The lines to copy from the data below are those that hold the string "rests".

MATERIAL SUPPLIED ->
== Segment start ==
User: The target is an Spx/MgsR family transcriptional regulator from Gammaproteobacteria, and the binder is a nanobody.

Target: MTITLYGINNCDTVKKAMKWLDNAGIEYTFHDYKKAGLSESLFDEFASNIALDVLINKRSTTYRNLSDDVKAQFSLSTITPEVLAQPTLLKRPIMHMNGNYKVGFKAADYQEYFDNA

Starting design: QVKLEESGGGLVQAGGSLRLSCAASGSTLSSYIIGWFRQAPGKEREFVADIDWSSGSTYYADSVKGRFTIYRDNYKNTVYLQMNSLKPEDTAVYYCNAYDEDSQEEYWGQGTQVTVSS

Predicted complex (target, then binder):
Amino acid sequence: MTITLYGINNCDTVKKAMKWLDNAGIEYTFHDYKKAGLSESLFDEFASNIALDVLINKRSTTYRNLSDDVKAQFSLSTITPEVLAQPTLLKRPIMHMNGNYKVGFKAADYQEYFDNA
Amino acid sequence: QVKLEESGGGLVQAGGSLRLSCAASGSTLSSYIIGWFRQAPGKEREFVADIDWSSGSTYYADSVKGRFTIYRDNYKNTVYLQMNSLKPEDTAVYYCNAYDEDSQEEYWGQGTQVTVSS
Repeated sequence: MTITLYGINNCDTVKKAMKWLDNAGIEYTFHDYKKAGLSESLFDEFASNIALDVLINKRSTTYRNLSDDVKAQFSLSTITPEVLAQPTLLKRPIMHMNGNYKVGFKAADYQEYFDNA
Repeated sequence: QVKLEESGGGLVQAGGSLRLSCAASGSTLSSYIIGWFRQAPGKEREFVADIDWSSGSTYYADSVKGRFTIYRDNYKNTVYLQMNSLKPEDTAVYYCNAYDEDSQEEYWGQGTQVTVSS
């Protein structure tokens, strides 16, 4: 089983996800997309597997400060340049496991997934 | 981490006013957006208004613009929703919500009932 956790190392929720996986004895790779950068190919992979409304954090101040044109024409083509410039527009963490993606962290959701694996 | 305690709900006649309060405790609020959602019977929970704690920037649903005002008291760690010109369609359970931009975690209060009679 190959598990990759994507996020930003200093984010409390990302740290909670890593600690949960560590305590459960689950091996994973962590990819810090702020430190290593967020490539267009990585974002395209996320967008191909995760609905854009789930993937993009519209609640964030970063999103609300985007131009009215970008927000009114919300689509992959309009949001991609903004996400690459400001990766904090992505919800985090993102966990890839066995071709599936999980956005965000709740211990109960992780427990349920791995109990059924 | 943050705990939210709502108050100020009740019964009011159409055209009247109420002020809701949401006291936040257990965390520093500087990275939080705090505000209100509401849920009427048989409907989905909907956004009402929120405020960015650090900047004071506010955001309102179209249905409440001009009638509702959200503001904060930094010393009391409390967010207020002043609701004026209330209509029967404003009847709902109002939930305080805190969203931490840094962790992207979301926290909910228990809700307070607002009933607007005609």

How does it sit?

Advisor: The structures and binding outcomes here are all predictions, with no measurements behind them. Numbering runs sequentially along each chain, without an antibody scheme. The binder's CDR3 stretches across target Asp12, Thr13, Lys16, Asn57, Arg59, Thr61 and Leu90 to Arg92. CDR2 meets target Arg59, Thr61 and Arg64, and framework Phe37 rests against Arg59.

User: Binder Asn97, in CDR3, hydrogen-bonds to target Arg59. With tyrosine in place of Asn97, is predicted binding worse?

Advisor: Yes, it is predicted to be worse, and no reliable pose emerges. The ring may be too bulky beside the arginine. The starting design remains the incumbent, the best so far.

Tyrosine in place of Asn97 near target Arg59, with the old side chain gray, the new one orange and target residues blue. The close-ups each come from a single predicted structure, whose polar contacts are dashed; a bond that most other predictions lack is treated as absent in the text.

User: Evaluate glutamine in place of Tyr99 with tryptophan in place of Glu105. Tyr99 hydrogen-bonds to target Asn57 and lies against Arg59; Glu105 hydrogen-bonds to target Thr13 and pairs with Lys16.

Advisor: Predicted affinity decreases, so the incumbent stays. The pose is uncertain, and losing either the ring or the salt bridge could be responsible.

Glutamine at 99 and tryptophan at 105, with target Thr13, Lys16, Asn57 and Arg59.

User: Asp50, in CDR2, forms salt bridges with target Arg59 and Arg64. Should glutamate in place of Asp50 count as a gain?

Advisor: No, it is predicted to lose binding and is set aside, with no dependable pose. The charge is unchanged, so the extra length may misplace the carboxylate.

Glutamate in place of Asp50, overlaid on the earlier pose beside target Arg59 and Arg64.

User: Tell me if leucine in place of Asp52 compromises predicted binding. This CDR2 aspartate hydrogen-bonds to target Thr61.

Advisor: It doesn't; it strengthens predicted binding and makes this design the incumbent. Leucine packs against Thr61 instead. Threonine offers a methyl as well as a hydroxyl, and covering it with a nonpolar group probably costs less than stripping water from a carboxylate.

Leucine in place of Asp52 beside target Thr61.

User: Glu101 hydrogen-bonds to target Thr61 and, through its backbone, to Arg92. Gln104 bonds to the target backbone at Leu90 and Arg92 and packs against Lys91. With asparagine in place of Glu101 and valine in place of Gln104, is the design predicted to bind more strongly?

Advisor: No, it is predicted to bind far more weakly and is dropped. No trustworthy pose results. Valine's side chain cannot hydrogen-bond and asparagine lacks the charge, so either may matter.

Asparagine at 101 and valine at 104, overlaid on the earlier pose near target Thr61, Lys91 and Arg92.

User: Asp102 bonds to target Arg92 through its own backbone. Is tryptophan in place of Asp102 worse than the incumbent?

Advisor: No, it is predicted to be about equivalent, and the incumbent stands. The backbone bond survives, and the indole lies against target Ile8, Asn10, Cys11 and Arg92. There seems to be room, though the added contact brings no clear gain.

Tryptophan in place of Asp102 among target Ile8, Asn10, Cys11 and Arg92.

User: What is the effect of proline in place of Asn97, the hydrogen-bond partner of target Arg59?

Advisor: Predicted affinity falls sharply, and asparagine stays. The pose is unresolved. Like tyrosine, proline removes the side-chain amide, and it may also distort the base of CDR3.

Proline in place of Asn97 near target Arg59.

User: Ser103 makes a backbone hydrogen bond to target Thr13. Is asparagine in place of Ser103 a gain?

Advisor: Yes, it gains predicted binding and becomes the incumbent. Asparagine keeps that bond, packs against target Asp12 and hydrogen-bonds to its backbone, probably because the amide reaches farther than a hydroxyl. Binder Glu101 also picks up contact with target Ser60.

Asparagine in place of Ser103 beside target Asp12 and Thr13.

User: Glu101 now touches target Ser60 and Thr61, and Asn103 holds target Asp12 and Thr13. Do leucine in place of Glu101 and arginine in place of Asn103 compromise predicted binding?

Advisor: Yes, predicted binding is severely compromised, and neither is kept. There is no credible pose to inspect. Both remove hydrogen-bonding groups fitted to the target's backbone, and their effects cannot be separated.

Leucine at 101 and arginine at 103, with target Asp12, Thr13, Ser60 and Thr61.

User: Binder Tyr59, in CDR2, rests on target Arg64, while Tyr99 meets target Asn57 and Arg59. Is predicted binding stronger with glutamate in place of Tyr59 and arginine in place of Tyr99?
== Segment end ==
TASK ANSWER ->
Advisor: The structures and binding outcomes here are all predictions, with no measurements behind them. Numbering runs sequentially along each chain, without an antibody scheme. The binder's CDR3 stretches across target Asp12, Thr13, Lys16, Asn57, Arg59, Thr61 and Leu90 to Arg92. CDR2 meets target Arg59, Thr61 and Arg64, and framework Phe37 rests against Arg59.
User: Binder Tyr59, in CDR2, rests on target Arg64, while Tyr99 meets target Asn57 and Arg59. Is predicted binding stronger with glutamate in place of Tyr59 and arginine in place of Tyr99?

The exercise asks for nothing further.